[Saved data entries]
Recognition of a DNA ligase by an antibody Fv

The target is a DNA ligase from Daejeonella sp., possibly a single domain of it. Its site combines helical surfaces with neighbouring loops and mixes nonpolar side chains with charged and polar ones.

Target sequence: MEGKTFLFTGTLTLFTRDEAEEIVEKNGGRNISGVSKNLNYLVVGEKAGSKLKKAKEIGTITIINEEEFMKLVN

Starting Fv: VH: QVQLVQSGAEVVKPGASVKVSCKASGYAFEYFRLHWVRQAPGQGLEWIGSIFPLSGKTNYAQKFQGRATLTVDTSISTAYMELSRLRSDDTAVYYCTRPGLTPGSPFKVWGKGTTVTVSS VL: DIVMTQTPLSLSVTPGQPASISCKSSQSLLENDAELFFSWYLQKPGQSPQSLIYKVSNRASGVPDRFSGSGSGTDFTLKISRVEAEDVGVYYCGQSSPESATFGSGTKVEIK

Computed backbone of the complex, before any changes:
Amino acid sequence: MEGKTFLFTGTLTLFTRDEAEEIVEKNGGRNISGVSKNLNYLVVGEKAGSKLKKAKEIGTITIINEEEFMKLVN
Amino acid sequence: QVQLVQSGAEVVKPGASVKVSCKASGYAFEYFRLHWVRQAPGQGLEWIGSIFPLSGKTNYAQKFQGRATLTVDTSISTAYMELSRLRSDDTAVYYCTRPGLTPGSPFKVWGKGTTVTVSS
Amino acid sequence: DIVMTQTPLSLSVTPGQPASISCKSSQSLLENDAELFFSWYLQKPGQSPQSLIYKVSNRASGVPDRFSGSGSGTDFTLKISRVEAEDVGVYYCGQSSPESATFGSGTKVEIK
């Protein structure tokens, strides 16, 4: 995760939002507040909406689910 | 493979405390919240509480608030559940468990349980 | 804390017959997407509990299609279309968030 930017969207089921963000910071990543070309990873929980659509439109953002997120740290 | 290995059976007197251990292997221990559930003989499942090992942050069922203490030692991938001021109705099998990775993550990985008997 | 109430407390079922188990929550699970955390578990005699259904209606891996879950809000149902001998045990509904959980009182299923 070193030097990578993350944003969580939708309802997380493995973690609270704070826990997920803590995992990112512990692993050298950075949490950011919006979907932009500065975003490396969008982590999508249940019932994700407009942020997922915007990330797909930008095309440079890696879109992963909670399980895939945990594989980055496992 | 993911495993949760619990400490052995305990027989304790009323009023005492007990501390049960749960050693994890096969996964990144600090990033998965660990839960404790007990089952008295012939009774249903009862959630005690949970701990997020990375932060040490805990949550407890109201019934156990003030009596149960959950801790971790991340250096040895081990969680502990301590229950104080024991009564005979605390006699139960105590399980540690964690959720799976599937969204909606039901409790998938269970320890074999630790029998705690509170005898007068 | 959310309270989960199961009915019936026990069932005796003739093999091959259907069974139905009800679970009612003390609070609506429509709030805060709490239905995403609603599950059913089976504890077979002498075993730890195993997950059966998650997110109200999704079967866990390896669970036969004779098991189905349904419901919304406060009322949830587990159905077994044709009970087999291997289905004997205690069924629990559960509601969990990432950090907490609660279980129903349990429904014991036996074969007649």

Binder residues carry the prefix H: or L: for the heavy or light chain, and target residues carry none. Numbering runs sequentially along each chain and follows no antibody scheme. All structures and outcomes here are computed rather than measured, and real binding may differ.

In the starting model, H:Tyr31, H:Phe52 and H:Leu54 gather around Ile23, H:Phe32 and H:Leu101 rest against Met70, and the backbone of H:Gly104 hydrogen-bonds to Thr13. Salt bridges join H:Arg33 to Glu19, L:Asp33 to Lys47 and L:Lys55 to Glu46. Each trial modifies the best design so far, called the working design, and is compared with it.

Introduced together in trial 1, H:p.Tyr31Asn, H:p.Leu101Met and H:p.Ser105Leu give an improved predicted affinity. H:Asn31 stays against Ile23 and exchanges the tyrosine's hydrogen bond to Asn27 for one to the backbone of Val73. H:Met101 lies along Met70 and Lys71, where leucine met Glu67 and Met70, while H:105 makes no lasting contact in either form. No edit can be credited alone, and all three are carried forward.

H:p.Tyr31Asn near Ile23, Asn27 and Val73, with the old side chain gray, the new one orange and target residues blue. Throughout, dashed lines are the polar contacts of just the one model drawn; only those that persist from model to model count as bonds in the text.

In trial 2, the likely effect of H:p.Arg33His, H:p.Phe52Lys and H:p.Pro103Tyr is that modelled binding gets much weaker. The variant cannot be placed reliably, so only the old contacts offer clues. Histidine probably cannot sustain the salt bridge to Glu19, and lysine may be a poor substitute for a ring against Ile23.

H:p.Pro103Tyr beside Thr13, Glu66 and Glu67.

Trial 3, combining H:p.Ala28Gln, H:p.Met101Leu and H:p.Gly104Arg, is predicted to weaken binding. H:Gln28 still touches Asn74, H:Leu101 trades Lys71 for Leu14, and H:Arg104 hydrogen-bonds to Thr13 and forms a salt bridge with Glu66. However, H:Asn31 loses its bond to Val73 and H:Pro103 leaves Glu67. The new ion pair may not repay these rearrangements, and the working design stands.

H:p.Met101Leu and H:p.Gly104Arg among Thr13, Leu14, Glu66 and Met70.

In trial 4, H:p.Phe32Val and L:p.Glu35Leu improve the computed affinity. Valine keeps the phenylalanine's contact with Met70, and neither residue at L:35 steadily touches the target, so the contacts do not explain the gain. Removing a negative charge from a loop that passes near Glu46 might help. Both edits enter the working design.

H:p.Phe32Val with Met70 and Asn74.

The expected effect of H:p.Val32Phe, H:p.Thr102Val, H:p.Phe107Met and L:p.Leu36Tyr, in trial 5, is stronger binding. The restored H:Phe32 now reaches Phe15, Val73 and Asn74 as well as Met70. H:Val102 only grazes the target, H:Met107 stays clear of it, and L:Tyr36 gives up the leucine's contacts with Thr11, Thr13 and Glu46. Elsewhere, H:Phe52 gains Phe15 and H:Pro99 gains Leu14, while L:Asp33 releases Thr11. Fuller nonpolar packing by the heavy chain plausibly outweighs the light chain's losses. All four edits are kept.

...

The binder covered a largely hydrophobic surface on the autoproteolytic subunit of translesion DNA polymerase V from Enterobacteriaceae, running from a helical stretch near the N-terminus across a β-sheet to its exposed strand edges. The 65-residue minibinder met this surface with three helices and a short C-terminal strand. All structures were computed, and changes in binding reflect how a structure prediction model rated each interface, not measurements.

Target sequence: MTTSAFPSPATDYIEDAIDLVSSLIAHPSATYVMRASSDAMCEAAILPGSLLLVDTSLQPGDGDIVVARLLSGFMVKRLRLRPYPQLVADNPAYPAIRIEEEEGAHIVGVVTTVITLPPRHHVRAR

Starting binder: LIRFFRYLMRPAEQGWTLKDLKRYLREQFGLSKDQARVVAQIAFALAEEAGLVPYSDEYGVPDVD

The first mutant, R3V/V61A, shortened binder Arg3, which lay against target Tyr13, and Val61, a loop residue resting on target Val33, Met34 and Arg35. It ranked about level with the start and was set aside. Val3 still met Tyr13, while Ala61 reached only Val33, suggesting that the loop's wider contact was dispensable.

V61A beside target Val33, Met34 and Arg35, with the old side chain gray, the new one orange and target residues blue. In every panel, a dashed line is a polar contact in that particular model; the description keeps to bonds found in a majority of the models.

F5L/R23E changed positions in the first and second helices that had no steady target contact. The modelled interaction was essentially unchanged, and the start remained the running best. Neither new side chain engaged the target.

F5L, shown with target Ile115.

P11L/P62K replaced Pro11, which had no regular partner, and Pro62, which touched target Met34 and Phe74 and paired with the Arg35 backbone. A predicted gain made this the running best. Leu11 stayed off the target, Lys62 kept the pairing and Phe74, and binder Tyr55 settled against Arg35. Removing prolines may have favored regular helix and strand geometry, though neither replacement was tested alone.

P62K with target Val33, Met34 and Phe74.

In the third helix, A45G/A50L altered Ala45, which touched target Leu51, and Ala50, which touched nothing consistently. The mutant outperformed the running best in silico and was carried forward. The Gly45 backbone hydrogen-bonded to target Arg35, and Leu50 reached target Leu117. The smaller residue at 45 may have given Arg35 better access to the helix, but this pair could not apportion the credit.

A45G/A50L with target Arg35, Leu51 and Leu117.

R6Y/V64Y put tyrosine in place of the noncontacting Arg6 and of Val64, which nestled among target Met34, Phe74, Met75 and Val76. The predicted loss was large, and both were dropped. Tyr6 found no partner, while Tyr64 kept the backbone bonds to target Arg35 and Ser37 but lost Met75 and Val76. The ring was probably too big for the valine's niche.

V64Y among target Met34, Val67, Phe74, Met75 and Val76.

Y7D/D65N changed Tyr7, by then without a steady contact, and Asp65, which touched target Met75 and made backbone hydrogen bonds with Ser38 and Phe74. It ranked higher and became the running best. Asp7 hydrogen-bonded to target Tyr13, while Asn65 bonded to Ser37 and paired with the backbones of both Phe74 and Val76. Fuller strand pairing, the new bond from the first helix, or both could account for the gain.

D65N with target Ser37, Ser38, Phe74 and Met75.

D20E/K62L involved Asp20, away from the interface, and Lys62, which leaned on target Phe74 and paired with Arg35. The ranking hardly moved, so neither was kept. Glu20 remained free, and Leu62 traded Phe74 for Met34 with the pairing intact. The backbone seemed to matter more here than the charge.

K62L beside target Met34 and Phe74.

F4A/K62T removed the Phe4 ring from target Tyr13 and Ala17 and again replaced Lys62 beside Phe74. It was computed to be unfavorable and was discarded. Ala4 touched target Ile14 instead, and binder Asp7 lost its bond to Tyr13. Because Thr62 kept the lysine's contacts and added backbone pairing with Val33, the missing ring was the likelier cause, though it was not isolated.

_Work instruction_. What you give back should be only the lines of the records above, starting at the line with "D65N with target" and ending at the line with "F4A/K62T removed the", restated word for word.

_Reply_.
D65N with target Ser37, Ser38, Phe74 and Met75.

D20E/K62L involved Asp20, away from the interface, and Lys62, which leaned on target Phe74 and paired with Arg35. The ranking hardly moved, so neither was kept. Glu20 remained free, and Leu62 traded Phe74 for Met34 with the pairing intact. The backbone seemed to matter more here than the charge.

K62L beside target Met34 and Phe74.

F4A/K62T removed the Phe4 ring from target Tyr13 and Ala17 and again replaced Lys62 beside Phe74. It was computed to be unfavorable and was discarded. Ala4 touched target Ile14 instead, and binder Asp7 lost its bond to Tyr13. Because Thr62 kept the lysine's contacts and added backbone pairing with Val33, the missing ring was the likelier cause, though it was not isolated.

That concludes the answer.